Treats the provided files as a virtual project, resolves their imports,
transforms TS/JSX, and bundles the result:
```elixir
files = [
{"event.ts", "export class Event { type: string; constructor(t: string) { this.type = t } }"},
{"target.ts", "import { Event } from './event'\nexport class Target extends Event {}"}
]
{:ok, js} = OXC.bundle(files, entry: "target.ts")
String.contains?(js, "Event")
# true
String.contains?(js, "Target")
# true
```
Options (pass the entry module via `entry:`):
```elixir
# Required: choose which file starts the bundle graph
{:ok, js} = OXC.bundle(files, entry: "target.ts")
```
```elixir
# Minify with tree-shaking and variable mangling
{:ok, js} = OXC.bundle(files, entry: "target.ts", minify: true)
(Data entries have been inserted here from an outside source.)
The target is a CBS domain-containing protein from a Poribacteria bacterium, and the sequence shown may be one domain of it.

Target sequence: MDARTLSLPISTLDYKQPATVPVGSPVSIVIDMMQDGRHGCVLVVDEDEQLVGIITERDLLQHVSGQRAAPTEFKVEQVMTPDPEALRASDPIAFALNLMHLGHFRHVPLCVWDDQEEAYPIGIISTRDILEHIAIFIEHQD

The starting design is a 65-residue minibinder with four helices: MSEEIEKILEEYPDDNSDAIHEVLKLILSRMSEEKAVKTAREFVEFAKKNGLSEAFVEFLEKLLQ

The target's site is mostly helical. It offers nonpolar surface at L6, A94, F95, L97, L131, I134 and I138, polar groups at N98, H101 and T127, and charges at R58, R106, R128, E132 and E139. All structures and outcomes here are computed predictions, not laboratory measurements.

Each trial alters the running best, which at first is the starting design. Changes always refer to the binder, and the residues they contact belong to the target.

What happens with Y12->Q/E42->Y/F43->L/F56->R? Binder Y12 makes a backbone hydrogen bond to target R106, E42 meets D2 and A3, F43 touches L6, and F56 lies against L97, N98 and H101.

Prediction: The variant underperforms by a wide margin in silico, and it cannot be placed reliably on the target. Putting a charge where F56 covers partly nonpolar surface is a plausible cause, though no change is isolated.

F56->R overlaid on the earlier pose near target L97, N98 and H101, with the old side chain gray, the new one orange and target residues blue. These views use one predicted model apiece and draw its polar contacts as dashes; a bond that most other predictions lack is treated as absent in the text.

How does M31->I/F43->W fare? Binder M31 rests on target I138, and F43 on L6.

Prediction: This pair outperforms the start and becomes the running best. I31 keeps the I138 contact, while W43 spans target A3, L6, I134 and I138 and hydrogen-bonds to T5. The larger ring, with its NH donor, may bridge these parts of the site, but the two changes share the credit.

# Compile-time replacements (like esbuild/Bun define)
{:ok, js} = OXC.bundle(files, entry: "target.ts", define: %{"process.env.NODE_ENV" => ~s("production")})
# Source maps
{:ok, %{code: js, sourcemap: map}} = OXC.bundle(files, entry: "target.ts", sourcemap: true)
# Remove console.* calls
{:ok, js} = OXC.bundle(files, entry: "target.ts", minify: true, drop_console: true)
# Target-specific downleveling
{:ok, js} = OXC.bundle(files, entry: "target.ts", target: "es2020")
# Banner and footer
{:ok, js} = OXC.bundle(files, entry: "target.ts", banner: "/* MIT */", footer: "/* v1.0 */")
```
### Bang Variants
All functions have bang variants that raise on error:
```elixir
ast = OXC.parse!("const x = 1", "test.js")
js = OXC.transform!("const x: number = 42", "test.ts")
min = OXC.minify!("const x = 1 + 2;", "test.js")
imports = OXC.imports!("import { ref } from 'vue'", "test.ts")
```
## How It Works
OXC is a collection of high-performance JavaScript tools written in Rust.
This library wraps `oxc_parser`, `oxc_transformer`, `oxc_minifier`,
`oxc_transformer_plugins`, and `oxc_codegen` via [Rustler](https://github.com/rusterlium/rustler) NIFs,
and uses Rolldown/OXC for `bundle/2`.
All NIF calls run on the dirty CPU scheduler so they don't block the BEAM.
The parser produces ESTree JSON via OXC's serializer, Rustler encodes it
as BEAM terms, and the Elixir wrapper normalizes AST keys for traversal helpers.